Image: Beef in a butchers department of a supermarket in New York on April 25, 2015.
Beef contaminated with a strain of Salmonella sickened 333 people in 28 states last year, according to the CDC.Richard Levine / Corbis via Getty Images file

Contaminated beef makes 333 people sick. Kosher poultry carrying Salmonella kills one person and puts 11 into the hospital. And, perhaps most startling, federal health officials tell Americans to stop eating all romaine lettuce because of an outbreak of E. coli.

If it seems like there are more food recalls lately, it’s because there are. And a new report Thursday from the Public Interest Research Group argues that federal health officials can and should be doing more to protect the U.S. food supply.

“These recalls are a warning to everyone that something is rotten in our fields and slaughterhouses. Government agencies need to make sure that the food that reaches people’s mouths won’t make them sick,” said Adam Garber, the group's consumer watchdog.

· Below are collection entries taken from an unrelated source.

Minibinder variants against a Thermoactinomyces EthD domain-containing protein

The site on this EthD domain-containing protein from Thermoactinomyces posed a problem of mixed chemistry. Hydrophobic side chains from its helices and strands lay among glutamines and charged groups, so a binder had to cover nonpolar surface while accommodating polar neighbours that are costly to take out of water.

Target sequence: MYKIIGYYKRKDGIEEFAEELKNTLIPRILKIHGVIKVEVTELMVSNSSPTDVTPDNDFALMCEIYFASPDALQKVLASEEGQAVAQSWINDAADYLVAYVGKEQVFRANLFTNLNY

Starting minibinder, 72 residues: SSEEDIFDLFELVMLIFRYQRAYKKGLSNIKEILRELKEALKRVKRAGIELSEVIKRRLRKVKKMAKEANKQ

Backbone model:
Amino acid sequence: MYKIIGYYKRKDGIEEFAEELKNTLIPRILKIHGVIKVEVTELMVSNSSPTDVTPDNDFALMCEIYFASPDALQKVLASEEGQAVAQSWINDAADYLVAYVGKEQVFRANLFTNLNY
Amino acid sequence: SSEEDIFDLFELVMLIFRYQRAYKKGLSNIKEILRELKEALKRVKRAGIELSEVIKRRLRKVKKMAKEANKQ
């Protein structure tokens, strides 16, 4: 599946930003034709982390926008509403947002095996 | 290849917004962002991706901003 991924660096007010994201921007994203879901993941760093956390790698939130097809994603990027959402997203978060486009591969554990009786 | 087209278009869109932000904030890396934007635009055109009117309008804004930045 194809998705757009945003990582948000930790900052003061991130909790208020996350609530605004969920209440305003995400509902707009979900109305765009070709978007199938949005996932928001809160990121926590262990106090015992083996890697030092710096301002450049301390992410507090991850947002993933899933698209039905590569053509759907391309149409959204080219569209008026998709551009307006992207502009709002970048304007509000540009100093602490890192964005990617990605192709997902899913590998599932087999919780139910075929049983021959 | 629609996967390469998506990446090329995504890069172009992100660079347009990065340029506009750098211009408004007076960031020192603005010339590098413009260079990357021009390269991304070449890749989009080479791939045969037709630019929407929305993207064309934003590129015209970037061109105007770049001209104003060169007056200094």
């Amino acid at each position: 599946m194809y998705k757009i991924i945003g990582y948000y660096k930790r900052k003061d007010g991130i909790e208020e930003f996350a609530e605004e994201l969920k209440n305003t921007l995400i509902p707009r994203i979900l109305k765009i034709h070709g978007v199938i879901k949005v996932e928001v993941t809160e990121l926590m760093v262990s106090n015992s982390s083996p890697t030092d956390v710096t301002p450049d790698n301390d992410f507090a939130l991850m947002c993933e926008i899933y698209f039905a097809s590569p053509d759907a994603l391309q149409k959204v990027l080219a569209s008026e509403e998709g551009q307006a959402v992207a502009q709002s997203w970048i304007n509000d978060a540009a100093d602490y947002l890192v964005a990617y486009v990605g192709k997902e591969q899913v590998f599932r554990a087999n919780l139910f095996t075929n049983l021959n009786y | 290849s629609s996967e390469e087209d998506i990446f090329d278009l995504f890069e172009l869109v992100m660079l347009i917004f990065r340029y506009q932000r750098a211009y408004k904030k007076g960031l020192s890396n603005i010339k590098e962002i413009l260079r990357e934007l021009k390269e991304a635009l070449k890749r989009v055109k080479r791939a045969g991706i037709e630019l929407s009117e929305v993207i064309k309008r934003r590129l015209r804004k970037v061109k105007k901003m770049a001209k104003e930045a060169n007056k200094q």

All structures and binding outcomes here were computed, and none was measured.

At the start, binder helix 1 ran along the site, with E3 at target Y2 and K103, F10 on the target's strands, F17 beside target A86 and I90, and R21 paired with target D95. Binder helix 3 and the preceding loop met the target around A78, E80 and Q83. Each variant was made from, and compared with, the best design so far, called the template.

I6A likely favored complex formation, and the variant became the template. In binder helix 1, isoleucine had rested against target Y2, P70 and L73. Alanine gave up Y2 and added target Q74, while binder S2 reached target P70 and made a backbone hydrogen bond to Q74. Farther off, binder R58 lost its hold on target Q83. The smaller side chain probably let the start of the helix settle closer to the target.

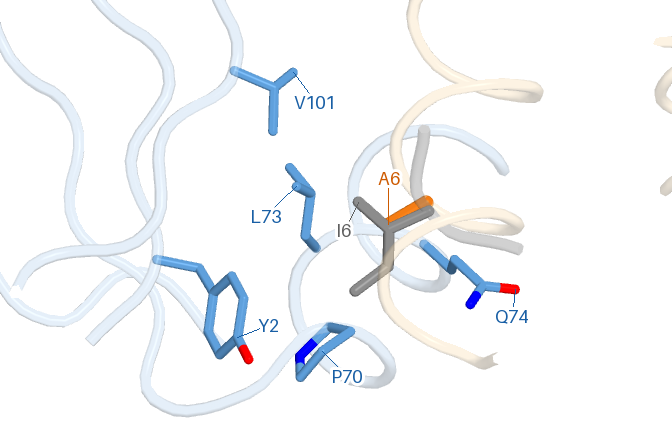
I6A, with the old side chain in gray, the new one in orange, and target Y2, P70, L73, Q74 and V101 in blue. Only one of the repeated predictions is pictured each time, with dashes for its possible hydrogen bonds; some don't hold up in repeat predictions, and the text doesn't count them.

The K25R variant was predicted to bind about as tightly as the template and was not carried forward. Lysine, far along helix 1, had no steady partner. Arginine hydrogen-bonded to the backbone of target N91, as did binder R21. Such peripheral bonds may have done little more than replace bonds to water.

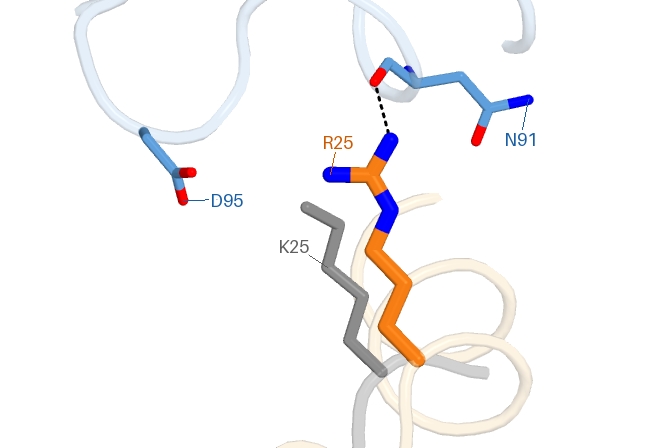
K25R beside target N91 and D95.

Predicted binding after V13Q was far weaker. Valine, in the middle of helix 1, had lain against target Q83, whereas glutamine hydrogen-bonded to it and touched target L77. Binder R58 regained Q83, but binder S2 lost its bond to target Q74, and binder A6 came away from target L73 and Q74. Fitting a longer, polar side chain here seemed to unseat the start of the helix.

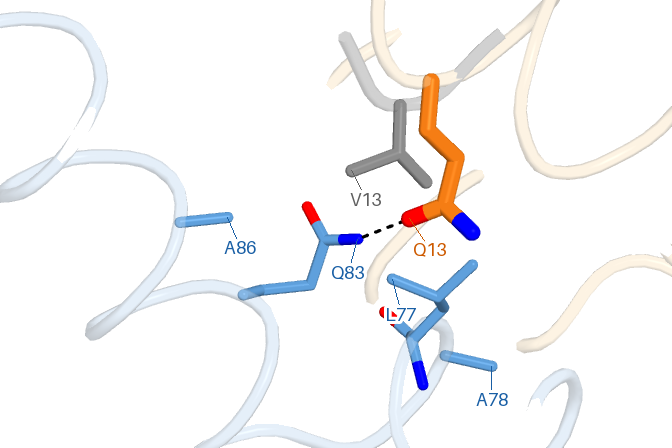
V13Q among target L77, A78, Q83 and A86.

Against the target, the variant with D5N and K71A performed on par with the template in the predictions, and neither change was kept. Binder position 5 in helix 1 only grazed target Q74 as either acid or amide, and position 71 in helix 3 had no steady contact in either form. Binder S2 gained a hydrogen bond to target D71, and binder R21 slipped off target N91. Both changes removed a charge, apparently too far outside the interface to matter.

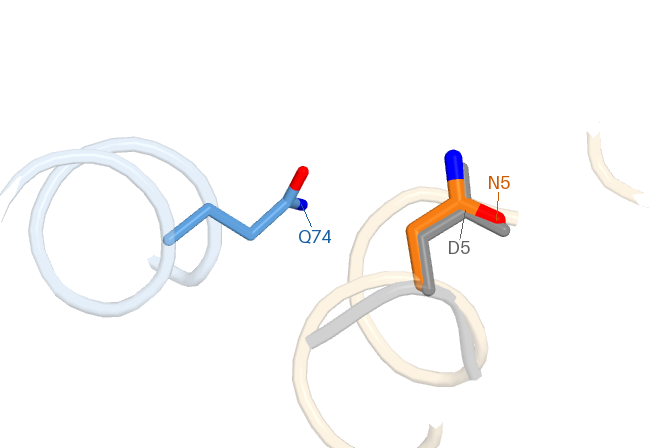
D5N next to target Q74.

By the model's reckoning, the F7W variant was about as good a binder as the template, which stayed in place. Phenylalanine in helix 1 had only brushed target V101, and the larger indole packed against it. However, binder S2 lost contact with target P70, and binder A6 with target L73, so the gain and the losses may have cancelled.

PIRG found a 10 percent increase in food recalls of all types between 2013 and 2018 across the U.S. Broken down by food type, there was a 67 percent increase in meat and poultry recalls and a 2 percent rise in produce and processed food recalls, according to the group’s analysis of federal government data.

And while the government says the U.S. food supply is very safe, the consumer group says it could be safer.

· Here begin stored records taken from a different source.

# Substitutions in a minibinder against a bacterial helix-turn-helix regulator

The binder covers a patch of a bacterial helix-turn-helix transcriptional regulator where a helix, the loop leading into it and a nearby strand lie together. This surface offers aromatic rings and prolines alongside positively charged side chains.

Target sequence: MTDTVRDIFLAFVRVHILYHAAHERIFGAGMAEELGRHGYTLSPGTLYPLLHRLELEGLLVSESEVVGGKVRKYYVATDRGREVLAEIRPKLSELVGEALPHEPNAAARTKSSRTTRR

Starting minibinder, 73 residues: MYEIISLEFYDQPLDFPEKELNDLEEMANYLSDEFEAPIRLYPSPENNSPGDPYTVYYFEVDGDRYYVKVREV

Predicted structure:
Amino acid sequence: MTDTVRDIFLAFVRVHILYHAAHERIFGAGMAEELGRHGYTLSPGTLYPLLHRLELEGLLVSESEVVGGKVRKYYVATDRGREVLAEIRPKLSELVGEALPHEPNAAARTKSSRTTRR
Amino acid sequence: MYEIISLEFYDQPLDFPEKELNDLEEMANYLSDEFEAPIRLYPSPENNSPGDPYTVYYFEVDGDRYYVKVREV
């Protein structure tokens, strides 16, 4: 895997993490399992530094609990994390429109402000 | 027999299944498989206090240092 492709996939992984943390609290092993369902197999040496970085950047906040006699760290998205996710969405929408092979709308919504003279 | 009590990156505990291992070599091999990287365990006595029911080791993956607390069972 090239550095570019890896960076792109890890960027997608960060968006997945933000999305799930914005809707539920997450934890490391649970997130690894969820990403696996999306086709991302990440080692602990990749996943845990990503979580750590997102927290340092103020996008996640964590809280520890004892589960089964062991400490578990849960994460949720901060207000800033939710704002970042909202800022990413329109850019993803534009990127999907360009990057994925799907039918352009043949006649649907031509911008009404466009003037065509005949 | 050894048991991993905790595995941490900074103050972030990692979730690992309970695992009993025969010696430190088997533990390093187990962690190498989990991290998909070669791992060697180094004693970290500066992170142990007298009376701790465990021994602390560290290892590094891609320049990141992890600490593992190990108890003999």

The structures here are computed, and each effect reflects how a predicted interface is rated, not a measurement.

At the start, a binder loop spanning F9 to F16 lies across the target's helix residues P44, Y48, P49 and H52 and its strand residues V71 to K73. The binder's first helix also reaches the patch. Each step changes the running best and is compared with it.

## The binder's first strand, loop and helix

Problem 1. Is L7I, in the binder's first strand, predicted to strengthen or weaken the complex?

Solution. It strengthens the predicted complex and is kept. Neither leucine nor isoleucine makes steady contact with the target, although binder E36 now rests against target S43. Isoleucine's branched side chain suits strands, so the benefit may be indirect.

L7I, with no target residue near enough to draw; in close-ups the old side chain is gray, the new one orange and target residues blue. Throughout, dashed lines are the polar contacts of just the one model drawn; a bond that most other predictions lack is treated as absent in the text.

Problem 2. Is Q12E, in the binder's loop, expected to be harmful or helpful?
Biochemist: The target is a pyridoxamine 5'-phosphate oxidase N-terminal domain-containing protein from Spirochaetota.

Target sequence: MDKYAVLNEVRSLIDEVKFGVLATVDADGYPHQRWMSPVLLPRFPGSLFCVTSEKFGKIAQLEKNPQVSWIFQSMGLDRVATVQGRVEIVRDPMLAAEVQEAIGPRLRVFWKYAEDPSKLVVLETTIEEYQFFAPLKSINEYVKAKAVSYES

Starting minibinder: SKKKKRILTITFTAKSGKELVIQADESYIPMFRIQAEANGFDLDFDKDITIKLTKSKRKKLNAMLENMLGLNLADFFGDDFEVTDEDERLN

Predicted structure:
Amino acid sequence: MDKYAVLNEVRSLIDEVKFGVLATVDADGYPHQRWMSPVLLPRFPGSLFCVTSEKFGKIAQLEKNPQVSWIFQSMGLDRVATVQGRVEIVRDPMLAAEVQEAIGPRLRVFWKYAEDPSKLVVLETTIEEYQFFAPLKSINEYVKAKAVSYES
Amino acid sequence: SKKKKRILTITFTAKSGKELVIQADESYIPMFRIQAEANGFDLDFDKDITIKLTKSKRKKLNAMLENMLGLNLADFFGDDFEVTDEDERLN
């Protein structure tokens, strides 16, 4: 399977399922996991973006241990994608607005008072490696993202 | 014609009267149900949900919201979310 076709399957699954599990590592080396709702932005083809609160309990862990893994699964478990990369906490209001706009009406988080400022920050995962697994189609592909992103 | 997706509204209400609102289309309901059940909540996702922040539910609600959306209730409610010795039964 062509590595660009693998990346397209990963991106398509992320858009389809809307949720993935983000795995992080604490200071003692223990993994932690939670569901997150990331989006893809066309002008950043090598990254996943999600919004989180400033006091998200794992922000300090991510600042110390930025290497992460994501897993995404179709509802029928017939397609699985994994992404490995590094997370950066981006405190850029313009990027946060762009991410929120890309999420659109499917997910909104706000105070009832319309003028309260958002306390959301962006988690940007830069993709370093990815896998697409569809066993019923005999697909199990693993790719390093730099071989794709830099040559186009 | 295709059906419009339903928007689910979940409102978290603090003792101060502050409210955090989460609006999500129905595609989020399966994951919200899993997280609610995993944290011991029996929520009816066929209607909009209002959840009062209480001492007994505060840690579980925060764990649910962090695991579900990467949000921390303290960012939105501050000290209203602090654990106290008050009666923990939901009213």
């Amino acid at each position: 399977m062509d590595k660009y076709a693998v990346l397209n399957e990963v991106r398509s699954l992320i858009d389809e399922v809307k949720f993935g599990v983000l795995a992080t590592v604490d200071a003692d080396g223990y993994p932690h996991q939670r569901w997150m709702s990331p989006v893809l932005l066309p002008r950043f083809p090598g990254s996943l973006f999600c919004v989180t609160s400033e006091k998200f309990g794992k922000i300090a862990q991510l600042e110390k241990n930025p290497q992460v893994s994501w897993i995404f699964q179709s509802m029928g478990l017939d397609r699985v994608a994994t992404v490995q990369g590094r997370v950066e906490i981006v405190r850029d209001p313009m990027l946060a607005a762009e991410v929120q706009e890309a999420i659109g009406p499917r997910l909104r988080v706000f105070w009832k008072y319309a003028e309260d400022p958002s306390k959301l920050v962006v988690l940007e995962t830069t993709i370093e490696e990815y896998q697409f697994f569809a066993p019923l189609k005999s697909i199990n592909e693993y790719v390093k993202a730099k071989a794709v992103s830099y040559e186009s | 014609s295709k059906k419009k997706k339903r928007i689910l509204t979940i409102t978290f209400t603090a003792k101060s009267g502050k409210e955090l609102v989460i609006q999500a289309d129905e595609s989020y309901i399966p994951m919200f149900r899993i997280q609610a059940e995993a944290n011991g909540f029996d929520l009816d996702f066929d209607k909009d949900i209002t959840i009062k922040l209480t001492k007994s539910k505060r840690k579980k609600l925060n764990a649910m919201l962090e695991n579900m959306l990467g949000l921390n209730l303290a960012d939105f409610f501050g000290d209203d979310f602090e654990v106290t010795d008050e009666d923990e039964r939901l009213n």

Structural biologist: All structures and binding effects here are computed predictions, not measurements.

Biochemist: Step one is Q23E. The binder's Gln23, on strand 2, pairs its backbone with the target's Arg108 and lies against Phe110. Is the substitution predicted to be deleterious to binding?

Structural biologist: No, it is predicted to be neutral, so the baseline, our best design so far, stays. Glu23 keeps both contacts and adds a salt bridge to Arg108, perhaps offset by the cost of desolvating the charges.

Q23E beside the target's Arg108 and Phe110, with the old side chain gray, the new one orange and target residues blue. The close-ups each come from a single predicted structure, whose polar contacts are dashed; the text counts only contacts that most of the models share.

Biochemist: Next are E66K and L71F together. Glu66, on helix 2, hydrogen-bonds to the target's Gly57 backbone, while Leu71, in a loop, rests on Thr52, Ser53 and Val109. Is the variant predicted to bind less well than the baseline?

“There are systemic failures in the food system, which means that we are still rolling the dice when we go food shopping,” PIRG’S Viveth Karthikeyan, who worked on the report, told NBC News.

“Americans should be confident that their food is safe and uncontaminated.”

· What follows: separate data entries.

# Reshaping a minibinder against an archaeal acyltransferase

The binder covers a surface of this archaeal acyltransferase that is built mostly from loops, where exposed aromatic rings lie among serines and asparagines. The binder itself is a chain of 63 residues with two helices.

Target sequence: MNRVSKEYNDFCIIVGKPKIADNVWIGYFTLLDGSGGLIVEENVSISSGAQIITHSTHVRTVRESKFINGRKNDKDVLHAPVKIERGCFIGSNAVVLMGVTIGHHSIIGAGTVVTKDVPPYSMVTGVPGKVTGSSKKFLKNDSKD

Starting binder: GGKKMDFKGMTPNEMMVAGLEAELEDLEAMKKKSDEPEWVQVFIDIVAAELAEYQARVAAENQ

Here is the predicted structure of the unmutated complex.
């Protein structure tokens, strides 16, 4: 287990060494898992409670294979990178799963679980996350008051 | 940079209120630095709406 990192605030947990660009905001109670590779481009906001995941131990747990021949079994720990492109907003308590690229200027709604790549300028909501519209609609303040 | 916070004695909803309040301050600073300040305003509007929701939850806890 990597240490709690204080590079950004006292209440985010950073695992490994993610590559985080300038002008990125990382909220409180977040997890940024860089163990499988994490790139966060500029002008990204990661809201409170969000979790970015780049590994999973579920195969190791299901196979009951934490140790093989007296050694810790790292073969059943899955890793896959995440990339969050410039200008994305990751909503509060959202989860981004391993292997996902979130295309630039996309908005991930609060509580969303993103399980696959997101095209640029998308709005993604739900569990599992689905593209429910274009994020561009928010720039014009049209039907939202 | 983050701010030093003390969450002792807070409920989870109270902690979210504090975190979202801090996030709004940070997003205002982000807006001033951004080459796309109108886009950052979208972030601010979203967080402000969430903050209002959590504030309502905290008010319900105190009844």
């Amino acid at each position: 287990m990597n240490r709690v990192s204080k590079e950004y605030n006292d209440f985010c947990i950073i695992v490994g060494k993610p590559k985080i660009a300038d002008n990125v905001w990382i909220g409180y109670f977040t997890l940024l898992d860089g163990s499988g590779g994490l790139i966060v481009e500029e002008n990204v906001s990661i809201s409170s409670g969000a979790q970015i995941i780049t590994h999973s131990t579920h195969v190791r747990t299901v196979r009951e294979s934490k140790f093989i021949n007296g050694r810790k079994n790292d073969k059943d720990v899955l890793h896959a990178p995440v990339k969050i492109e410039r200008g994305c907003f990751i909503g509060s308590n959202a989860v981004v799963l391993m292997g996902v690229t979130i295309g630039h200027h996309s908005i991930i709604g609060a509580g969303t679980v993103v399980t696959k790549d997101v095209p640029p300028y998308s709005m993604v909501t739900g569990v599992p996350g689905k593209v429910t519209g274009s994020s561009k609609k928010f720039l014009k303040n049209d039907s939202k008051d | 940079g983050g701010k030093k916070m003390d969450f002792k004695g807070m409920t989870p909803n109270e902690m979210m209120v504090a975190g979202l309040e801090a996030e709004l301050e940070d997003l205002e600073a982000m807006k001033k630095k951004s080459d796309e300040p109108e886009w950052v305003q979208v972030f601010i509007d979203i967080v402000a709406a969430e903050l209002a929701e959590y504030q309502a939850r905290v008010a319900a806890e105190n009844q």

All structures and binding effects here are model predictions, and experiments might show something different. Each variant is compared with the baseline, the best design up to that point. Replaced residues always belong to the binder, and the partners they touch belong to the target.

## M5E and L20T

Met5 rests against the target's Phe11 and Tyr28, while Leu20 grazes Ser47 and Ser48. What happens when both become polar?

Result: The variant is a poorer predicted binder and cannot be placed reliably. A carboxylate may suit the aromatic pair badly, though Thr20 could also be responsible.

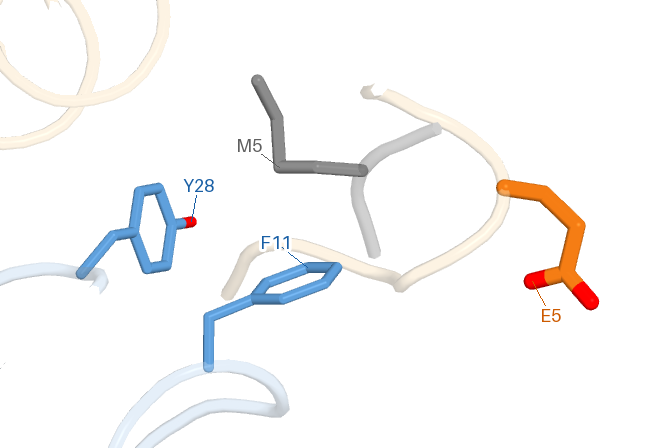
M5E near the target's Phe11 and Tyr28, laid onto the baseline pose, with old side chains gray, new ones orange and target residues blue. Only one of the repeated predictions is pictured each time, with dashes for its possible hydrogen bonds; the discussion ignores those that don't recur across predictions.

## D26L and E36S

The Food and Drug Administration and the Centers for Disease Control and Prevention argue that much of the increase in recalls is due to better detection and monitoring. Genetic fingerprinting means that what looked like many unrelated cases of illness can now be traced to a common source, and that can prompt a recall that protects thousands more.

“We do agree that some of the recalls are due to the government being better at monitoring and surveillance,” Karthikeyan said. But he said the government has not implemented rules that would make food even safer, and retailers are not doing enough to make sure customers learn quickly about recalls.

Other groups have made similar complaints. Earlier this month, the Pew Trusts' Sandra Eskin said the two recalls of romaine lettuce this year demonstrated that FDA needs to move quickly to implement rules about testing water for contamination.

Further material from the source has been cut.